Alarmed at the potential damage that alignment with lesbians could being to the Second Wave feminist movement during its early years, she argued it would be "a disastrous blunder" to support women's sexual freedom.

Clarenbach was requested to be the conference coordinator for the first (and only) National Women's Conference in Houston, Texas, which took place during International Women's Year. Clarenbach learned a lot during her tenure as executive director on the International Women's Year Commission, even though many poor decisions were made during that time due to fear and anxiety from conservative harassment.
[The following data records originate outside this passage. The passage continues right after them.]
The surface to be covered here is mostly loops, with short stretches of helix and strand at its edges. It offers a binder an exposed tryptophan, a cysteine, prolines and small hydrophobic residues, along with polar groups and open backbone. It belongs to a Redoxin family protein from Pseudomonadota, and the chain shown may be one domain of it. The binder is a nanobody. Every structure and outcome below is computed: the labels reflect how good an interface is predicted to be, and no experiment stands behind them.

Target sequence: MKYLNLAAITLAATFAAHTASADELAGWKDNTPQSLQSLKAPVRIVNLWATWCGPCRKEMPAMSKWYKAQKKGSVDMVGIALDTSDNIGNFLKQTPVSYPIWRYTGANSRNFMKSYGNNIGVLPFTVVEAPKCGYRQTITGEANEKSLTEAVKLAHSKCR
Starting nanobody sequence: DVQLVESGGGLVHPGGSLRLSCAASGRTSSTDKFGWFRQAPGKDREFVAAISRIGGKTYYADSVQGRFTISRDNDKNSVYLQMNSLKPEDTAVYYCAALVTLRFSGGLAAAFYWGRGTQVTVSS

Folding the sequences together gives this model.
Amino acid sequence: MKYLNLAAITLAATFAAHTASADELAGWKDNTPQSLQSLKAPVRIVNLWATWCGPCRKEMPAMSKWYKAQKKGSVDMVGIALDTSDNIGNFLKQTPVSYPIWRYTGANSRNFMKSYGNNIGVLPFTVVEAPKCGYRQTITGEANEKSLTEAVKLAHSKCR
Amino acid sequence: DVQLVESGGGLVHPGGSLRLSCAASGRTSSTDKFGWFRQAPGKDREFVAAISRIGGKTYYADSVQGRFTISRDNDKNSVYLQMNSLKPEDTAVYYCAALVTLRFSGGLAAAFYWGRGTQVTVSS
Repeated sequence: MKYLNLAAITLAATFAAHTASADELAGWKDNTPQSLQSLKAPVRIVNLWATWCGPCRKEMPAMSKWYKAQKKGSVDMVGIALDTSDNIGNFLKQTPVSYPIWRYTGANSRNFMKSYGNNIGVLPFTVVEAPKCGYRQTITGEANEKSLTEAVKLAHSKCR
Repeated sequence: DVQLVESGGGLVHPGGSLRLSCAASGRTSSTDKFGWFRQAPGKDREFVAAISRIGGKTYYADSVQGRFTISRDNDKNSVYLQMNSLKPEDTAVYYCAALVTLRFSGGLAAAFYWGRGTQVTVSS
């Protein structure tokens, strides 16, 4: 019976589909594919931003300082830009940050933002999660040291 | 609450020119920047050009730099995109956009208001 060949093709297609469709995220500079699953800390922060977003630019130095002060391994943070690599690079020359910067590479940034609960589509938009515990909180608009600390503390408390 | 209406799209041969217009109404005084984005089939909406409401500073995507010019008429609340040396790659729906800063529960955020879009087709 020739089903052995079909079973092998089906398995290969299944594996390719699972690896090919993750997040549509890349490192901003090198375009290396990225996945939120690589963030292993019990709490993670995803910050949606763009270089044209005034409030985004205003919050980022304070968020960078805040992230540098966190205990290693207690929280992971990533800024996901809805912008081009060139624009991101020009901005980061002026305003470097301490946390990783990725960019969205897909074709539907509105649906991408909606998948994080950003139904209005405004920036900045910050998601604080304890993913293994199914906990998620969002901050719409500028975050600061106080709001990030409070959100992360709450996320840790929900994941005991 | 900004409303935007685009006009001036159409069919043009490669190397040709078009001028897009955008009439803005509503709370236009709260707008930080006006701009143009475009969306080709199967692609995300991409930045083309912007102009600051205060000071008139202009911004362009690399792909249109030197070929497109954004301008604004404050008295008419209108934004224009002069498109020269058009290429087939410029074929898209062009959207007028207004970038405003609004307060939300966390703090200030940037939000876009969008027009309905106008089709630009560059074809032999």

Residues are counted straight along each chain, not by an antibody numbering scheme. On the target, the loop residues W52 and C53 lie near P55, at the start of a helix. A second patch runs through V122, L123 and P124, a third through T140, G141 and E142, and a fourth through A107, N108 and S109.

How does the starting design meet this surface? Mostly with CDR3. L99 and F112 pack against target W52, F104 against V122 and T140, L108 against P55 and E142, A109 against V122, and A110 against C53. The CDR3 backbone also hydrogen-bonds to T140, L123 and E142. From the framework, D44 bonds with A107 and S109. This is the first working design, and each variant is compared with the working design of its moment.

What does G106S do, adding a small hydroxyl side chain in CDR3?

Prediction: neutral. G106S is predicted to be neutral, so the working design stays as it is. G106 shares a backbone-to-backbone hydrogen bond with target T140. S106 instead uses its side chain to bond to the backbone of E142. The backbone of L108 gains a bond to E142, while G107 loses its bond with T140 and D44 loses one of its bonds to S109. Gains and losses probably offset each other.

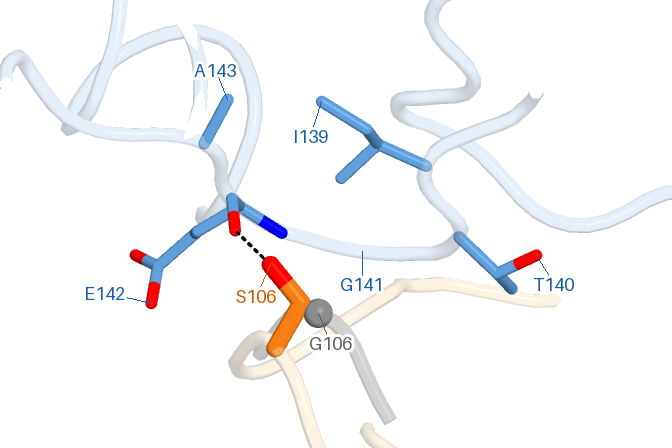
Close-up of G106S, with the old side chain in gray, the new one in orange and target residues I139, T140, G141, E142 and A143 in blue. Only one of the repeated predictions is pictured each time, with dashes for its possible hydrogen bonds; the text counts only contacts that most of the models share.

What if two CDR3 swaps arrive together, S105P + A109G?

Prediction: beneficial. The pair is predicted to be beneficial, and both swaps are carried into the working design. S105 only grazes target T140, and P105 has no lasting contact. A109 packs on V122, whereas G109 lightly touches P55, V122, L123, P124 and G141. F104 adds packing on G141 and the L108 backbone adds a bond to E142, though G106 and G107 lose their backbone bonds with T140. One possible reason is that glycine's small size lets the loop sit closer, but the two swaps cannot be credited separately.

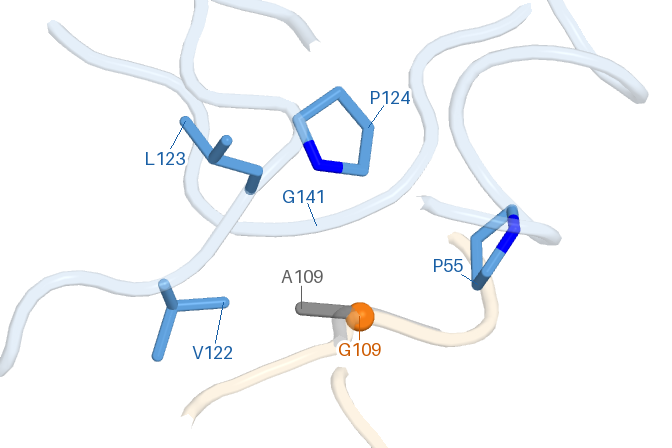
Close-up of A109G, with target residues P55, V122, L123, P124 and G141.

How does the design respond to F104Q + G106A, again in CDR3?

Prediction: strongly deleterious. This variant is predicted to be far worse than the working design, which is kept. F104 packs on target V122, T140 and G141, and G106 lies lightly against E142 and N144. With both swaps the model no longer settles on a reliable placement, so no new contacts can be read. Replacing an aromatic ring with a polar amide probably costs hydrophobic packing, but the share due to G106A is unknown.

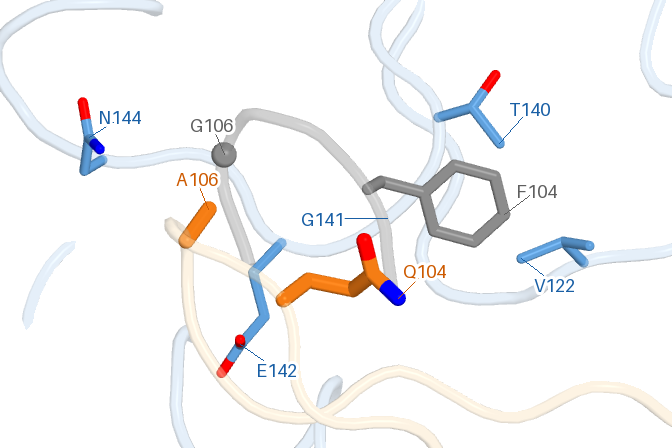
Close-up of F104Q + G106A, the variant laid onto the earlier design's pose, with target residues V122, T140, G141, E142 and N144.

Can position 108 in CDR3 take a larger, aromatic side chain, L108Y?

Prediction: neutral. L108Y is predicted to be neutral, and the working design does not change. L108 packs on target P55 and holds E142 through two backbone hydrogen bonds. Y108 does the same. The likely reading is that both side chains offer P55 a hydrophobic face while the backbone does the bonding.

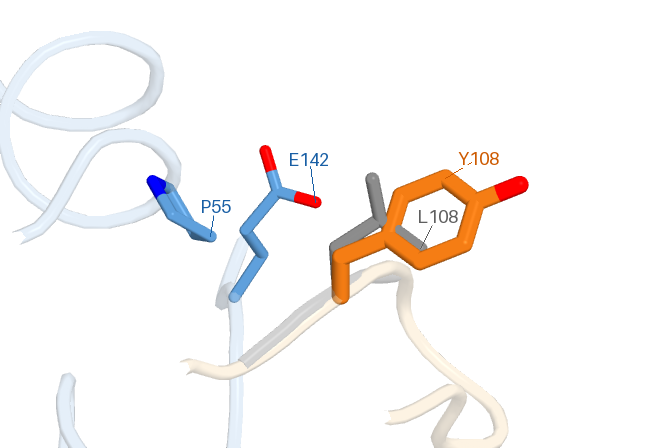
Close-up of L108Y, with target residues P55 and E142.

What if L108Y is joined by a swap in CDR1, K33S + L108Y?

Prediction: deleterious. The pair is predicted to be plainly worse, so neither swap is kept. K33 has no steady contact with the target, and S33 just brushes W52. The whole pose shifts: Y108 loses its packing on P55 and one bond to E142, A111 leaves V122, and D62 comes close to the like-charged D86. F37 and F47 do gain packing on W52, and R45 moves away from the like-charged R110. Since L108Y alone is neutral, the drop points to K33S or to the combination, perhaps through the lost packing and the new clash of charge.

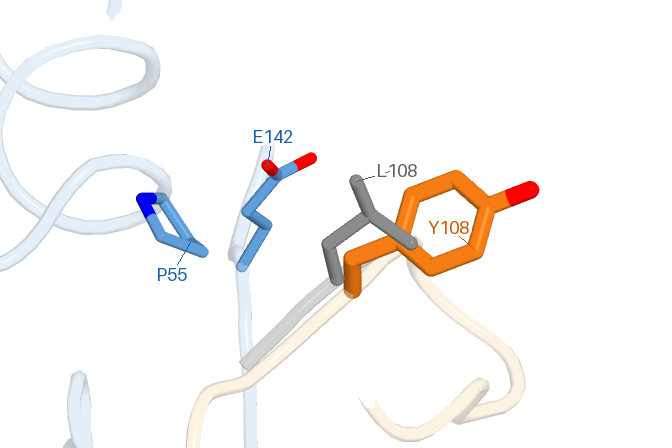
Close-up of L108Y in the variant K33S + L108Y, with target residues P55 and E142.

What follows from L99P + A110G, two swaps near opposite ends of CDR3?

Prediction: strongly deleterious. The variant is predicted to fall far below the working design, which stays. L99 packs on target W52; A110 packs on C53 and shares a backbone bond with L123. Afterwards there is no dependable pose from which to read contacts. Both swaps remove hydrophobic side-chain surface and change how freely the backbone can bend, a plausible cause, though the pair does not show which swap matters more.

The conference took place in 1977 and was a success.

==Later life==
Clarenbach was proud of all that she has done, but was most proud of starting NOW and the Governor's Commission on the Status of Women. She was also proud of her work in the field of continuing education for women. Clarenbach was on the steering committee on the National Association of Commissions on the Status of Women and was its first president in 1970. She chaired the National Women's Political Caucus, and was committed to seeing that women got elected to public office. In 1988 she retired from UW–Madison. Clarenbach and some other co-workers have created a film that has been on demand over the nation, Never Underestimate the Power of Women. She has also edited and published a book, Green Stubborn Bud : Women's Culture at Century's Close.

Clarenbach believed the women's movement hasn't done all it should, especially in educating the younger generation and in getting women elected to public office. But overall, she was proud of its work and progress.

On March 4, 1994, she died due to complications with smoking-related emphysema.